I was repulsed by my first hearing of Meredith Monk in the 1970s, astonished by the sheer chutzpah of her tuneless gibberish, baffled by the outpourings of adoration in the capacity crowd around me. Since then she has waxed even mightier, composed operas, transfixed audiences worldwide. In the forlorn belief that I must be missing something, I keep going to hear her. Her concert at the Getty Center, given — for God‘s sake — as a part of the World Festival of (!) Sacred Music, again drew the usual pilgrimage, who provided the usual measure of adulation. I hated every minute. Someone please tell me what I’m missing.

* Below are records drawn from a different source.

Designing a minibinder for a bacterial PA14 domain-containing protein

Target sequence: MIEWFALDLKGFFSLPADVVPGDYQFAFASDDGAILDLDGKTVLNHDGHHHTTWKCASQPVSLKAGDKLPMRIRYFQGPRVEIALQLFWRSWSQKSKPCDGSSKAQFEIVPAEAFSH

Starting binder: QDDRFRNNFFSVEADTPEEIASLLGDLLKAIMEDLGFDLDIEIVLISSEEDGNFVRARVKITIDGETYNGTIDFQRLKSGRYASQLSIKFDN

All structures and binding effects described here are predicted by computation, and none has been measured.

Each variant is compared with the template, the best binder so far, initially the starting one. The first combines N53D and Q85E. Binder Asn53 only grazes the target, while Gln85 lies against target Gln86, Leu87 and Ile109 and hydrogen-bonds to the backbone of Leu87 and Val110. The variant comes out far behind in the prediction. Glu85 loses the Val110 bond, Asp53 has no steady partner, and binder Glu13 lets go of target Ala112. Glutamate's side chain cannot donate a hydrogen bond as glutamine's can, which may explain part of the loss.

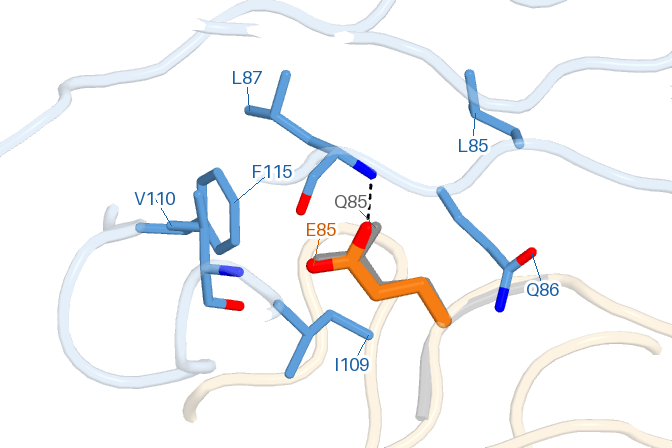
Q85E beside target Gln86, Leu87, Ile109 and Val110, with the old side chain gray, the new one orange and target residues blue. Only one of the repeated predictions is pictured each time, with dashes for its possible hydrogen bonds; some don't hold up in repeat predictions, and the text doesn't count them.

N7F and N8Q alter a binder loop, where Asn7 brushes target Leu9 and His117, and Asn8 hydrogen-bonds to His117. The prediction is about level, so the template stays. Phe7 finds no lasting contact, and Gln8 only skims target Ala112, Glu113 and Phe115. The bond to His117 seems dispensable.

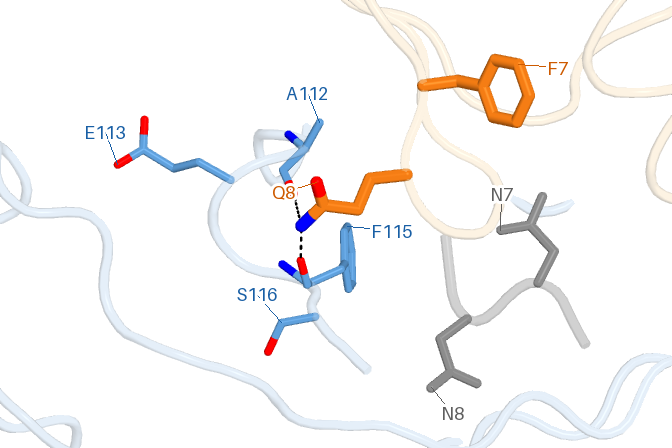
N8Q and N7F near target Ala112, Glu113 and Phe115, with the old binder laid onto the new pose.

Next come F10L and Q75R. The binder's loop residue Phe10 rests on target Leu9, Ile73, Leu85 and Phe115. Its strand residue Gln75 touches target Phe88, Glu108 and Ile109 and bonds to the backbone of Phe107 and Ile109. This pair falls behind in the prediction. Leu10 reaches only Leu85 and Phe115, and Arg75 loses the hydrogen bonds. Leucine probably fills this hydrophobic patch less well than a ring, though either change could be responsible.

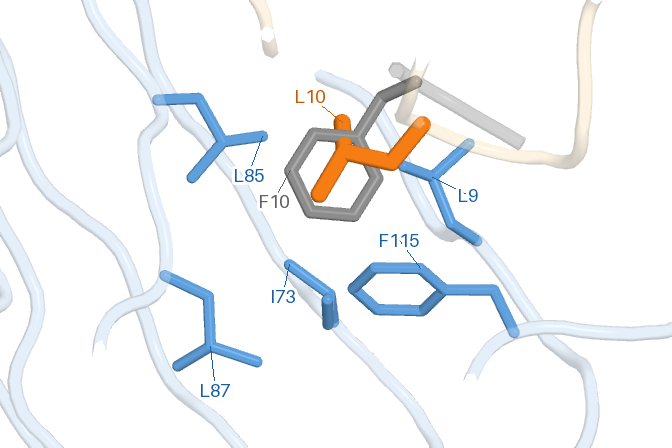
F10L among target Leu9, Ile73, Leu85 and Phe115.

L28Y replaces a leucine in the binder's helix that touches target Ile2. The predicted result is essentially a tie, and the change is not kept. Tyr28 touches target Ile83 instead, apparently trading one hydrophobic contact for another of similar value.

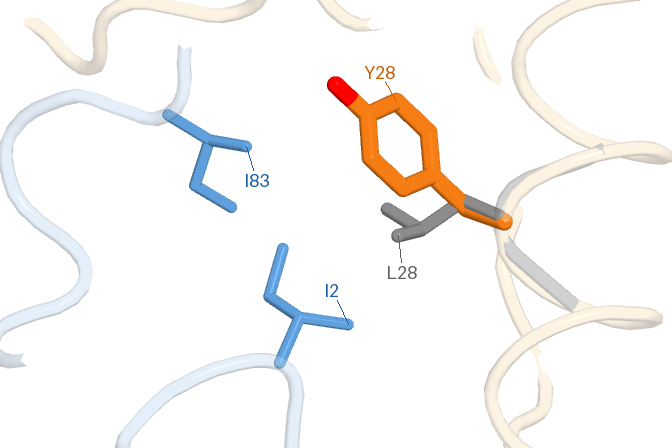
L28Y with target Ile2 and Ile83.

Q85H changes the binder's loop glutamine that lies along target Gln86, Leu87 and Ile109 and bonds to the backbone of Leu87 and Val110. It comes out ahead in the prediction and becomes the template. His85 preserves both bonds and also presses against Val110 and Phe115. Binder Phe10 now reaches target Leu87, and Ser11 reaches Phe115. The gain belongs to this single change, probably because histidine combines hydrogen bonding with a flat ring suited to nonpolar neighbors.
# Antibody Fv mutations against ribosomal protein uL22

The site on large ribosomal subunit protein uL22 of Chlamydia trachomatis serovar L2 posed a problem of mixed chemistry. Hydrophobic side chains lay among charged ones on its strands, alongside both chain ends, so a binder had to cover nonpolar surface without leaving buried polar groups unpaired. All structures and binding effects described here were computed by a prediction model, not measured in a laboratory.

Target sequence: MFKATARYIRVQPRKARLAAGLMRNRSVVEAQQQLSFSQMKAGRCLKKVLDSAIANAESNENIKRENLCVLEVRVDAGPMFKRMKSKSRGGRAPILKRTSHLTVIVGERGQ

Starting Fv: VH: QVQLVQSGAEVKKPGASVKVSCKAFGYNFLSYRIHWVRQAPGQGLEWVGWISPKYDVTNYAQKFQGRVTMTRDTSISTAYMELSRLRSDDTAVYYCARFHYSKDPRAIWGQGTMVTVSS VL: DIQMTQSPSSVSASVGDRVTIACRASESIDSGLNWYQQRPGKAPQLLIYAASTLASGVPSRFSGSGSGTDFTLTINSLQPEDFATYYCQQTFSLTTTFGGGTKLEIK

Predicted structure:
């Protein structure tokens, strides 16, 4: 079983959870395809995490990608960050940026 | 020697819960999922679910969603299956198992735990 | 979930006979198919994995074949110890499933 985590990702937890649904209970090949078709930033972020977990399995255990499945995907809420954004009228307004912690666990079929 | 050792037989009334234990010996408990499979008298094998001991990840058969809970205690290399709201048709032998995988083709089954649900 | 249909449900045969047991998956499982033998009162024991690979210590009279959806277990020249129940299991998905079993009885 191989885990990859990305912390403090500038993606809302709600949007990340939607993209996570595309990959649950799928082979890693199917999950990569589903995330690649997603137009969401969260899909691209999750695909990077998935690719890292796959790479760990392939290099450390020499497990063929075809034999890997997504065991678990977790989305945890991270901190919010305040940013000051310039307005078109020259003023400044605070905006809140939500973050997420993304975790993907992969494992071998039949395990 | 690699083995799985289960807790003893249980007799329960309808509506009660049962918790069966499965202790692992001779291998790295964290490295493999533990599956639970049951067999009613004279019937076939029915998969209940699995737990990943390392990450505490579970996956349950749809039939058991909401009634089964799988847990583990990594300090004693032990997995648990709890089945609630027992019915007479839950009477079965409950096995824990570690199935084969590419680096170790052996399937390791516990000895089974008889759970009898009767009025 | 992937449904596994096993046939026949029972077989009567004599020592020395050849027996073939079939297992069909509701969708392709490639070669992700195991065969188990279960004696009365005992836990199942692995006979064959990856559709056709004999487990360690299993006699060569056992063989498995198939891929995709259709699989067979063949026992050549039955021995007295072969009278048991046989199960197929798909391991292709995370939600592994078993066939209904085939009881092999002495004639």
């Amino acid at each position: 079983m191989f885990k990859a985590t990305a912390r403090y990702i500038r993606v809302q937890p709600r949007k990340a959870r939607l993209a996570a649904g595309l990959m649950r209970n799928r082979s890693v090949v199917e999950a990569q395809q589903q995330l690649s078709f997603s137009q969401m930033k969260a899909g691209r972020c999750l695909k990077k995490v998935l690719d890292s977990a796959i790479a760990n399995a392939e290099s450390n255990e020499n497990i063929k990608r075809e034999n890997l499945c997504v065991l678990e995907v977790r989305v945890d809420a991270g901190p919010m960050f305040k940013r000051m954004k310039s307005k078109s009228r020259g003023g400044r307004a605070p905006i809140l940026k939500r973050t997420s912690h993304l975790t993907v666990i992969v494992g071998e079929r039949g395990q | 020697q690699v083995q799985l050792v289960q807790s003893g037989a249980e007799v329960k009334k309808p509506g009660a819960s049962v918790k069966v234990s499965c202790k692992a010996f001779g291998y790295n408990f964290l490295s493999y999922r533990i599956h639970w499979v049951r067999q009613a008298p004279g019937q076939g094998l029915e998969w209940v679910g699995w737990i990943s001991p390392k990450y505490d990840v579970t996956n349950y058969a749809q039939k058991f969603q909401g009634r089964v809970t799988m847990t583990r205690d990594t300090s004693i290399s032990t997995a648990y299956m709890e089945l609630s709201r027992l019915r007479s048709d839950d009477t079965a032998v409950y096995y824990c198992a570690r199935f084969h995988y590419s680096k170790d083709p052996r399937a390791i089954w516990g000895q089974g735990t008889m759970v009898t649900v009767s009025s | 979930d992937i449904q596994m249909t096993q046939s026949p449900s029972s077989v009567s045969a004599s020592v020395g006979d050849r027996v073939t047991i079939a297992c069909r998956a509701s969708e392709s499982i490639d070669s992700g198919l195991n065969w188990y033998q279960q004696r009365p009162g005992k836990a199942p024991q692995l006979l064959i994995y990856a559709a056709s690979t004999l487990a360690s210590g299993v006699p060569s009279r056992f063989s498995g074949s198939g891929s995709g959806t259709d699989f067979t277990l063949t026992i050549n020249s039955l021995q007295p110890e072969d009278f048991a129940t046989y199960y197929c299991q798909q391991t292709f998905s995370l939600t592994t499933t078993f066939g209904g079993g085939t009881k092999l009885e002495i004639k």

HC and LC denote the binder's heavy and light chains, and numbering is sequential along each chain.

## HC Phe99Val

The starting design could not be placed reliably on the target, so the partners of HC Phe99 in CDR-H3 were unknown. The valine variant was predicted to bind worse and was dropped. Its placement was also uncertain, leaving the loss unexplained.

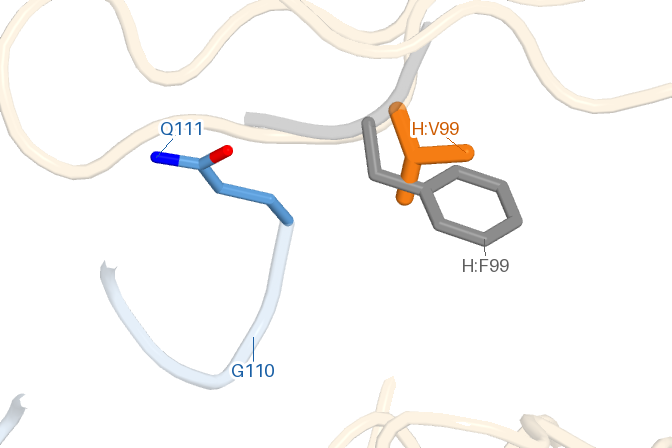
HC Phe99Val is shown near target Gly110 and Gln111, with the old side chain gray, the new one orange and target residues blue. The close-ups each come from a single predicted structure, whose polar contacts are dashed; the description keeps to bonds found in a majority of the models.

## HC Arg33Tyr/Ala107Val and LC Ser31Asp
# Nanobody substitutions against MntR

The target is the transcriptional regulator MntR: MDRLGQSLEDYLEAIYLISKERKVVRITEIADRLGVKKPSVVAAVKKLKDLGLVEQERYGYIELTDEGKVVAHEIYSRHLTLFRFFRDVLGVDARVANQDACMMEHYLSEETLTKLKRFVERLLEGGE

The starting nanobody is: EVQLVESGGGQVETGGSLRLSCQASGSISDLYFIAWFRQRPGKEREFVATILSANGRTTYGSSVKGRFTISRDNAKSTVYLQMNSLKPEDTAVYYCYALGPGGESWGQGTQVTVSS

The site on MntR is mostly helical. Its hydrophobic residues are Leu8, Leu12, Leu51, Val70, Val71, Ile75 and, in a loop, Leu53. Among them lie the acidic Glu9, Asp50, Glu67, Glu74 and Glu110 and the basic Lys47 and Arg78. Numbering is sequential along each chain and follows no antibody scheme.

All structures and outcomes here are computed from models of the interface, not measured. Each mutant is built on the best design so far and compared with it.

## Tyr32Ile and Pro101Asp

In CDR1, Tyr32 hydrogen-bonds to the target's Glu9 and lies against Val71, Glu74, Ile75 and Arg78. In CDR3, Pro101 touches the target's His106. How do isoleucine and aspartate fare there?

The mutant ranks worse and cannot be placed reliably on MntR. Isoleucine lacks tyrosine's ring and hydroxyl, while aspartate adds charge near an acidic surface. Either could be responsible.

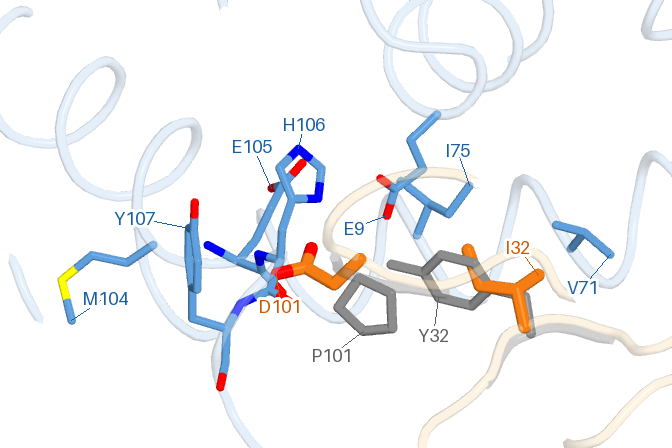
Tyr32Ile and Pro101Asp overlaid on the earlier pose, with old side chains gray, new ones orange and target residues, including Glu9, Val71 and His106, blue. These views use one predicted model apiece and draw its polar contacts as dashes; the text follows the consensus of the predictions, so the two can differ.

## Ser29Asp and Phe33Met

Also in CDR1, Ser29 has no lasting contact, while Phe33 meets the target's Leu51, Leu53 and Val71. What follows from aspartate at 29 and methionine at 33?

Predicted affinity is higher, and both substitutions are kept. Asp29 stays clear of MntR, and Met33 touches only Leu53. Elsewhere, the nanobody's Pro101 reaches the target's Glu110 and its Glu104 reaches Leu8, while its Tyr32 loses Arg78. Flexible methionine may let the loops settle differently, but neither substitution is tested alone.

At Glendale‘s Alex Theater, however, I heard some truly stunning singing from another musician, in her local debut: Pamela Helen Stephen, performing one of Benjamin Britten’s last works, the cantata Phaedra, with the Los Angeles Chamber Orchestra under guest conductor Richard Hickox (who just happens to be the singer‘s husband). This is strong, eloquent music; the text, from Racine’s drama translated by Robert Lowell, demands no less: to illuminate the tragic heroine‘s final rumination on her fate before her suicide. Janet Baker, who inspired the work, sang it here in the 1980s under Carlo Maria Giulini; Stephen’s impassioned, beautifully colored performance challenged those memories. She sings the Maddalena in the Los Angeles Opera‘s Rigoletto next March, again with Hickox conducting, a role far too small for the artist I heard at this concert.